Another part of this dish I urge you to try is the Thai sticky rice. I could quite happily eat bowls of this just for my dinner. It goes perfectly with a curry dish as it loves to absorb all the curry sauce.[purerecipe]

Ingredients

    Masala Curry Paste

  • 100g Shallots
  • 2 Tbsp Stems, 1 Tbsp Leaves Coriander
  • 20g, leaves only Mint
  • 4 Cloves Garlic
  • 1 Tbsp minced GInger
  • 50g, peeled or 2 Tsp powdered Fresh Turmeric
  • 2 Stalks Lemongrass
  • 2 Tsp Palm Suagr
  • 1 Tsp Pink Peppercorns
  • 2 Chillies
  • Finished curry

  • 6/person King Prawns in Shell
  • 400ml Coconut Milk
  • 1 Tbsp Fish Sauce
  • 250g cubed Squash
  • 1-2 Tsp Tamarind Puree
  • Juice of 1. Lime
  • Thai Sticky Rice to serve

Directions

  1. In a food processor, mix all the paste ingredients together. This is best done a few ahead but not essential.
  2. Cook the paste in a some coconut oil for 5 minutes until it becomes fragrant. Add the squash and coconut milk. Simmer for a further 5 minutes and then add the prawns.
  3. Taste the sauce and add a little of the tamarind, fish sauce and lime juice to taste.
Serve with the sticky rice.

6 Comments

  1. I’m definitely Christmas fooded out 🙂 That’s a new phrase but I’m sticking with it.

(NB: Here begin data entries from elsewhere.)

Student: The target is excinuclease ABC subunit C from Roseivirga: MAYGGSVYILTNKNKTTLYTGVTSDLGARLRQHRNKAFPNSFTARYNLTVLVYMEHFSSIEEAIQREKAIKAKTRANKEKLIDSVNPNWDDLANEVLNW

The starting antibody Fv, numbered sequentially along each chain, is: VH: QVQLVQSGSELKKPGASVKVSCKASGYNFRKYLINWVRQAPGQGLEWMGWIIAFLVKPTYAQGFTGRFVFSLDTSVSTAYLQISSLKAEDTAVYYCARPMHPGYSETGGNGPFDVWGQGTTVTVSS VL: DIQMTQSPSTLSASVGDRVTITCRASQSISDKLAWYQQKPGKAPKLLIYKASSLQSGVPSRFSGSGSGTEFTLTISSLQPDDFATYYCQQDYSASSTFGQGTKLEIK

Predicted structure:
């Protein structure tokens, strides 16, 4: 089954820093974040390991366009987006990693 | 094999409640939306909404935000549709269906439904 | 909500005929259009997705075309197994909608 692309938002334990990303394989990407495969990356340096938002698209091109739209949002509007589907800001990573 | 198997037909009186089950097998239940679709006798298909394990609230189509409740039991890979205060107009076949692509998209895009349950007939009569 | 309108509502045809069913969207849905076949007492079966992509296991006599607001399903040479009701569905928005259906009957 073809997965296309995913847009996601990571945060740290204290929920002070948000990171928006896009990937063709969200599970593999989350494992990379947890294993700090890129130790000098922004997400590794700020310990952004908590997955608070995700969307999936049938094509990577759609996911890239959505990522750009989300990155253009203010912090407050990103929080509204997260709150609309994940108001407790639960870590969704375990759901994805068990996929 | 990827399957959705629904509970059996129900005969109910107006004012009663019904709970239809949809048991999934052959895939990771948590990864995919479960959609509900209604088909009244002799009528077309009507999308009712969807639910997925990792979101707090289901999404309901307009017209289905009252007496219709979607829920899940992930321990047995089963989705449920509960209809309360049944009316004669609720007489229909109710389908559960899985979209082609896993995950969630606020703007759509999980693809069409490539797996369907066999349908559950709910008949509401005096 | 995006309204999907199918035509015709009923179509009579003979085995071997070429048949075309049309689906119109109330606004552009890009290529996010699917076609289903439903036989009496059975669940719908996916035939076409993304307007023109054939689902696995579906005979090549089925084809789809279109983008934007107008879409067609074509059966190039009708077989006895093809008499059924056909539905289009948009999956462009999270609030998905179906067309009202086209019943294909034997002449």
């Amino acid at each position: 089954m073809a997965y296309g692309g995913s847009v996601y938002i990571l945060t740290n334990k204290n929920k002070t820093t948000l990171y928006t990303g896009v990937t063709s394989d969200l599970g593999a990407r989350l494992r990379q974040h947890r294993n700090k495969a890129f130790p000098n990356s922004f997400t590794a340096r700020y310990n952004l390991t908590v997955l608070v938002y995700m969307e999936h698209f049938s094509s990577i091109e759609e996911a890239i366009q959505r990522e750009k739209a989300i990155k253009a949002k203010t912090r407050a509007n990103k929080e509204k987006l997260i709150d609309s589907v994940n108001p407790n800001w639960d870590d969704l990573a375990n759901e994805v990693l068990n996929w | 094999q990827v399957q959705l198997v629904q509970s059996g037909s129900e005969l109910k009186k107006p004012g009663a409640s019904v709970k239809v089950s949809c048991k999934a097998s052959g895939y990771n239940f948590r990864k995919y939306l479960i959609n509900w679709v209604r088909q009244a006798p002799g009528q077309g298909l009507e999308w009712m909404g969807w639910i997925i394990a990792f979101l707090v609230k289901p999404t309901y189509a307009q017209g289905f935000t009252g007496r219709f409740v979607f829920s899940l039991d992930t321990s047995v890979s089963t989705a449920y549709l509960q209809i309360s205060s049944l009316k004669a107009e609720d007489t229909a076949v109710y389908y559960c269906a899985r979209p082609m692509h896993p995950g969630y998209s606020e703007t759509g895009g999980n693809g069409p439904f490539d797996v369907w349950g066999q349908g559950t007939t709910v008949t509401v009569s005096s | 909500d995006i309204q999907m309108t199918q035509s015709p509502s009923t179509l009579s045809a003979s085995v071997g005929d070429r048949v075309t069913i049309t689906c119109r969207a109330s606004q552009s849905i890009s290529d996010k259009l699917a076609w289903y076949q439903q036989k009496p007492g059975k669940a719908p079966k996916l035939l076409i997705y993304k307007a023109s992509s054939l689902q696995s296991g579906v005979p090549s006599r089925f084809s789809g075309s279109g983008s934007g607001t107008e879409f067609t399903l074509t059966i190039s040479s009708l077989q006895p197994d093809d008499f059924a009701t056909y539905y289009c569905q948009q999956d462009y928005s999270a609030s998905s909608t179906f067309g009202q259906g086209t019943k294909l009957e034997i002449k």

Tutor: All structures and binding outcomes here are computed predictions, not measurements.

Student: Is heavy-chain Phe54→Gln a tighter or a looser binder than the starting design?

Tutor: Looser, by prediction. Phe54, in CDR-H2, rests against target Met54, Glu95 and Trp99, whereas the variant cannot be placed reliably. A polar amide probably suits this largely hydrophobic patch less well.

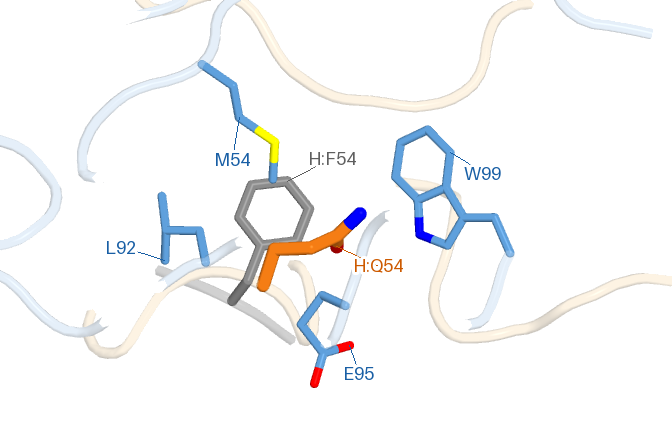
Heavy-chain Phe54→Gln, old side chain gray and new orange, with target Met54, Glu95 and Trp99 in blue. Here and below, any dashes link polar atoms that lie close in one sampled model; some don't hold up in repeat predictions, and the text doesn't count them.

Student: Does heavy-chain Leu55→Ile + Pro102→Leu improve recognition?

    I’d happily tuck into your prawn masala curry for my next meal. I definitely need a break after two days of stuffing myself.

  2. Merry Christmas to you too David. We’ve had turkey two days in a row so your curry looks and sound delightful. Perfect for the chilly days we’ve been having.

  3. Your curry would be a wonderful evening meal for this time of the year…it sounds like it is very flavorful.

  4. Love homemade curry paste and yours has some lovely flavours! It’s funny because I made a Thai curry just the other night for all the reasons you listed 🙂 Perfect flavours when you get tired of the same old stuff.
    The prawn curry is gorgeous, love the colour on it from the fresh turmeric (did your processor turn yellow? Mine did, I was a bit annoyed)

    Happy New Year, David!!

    • Dave Crichton

      Morning Nazneen, I put my turmeric in last and add some oil to the paste. It seemed to keep my bowl from turning yellow. It’s usually saffron which causes all my kitchenware to change colour.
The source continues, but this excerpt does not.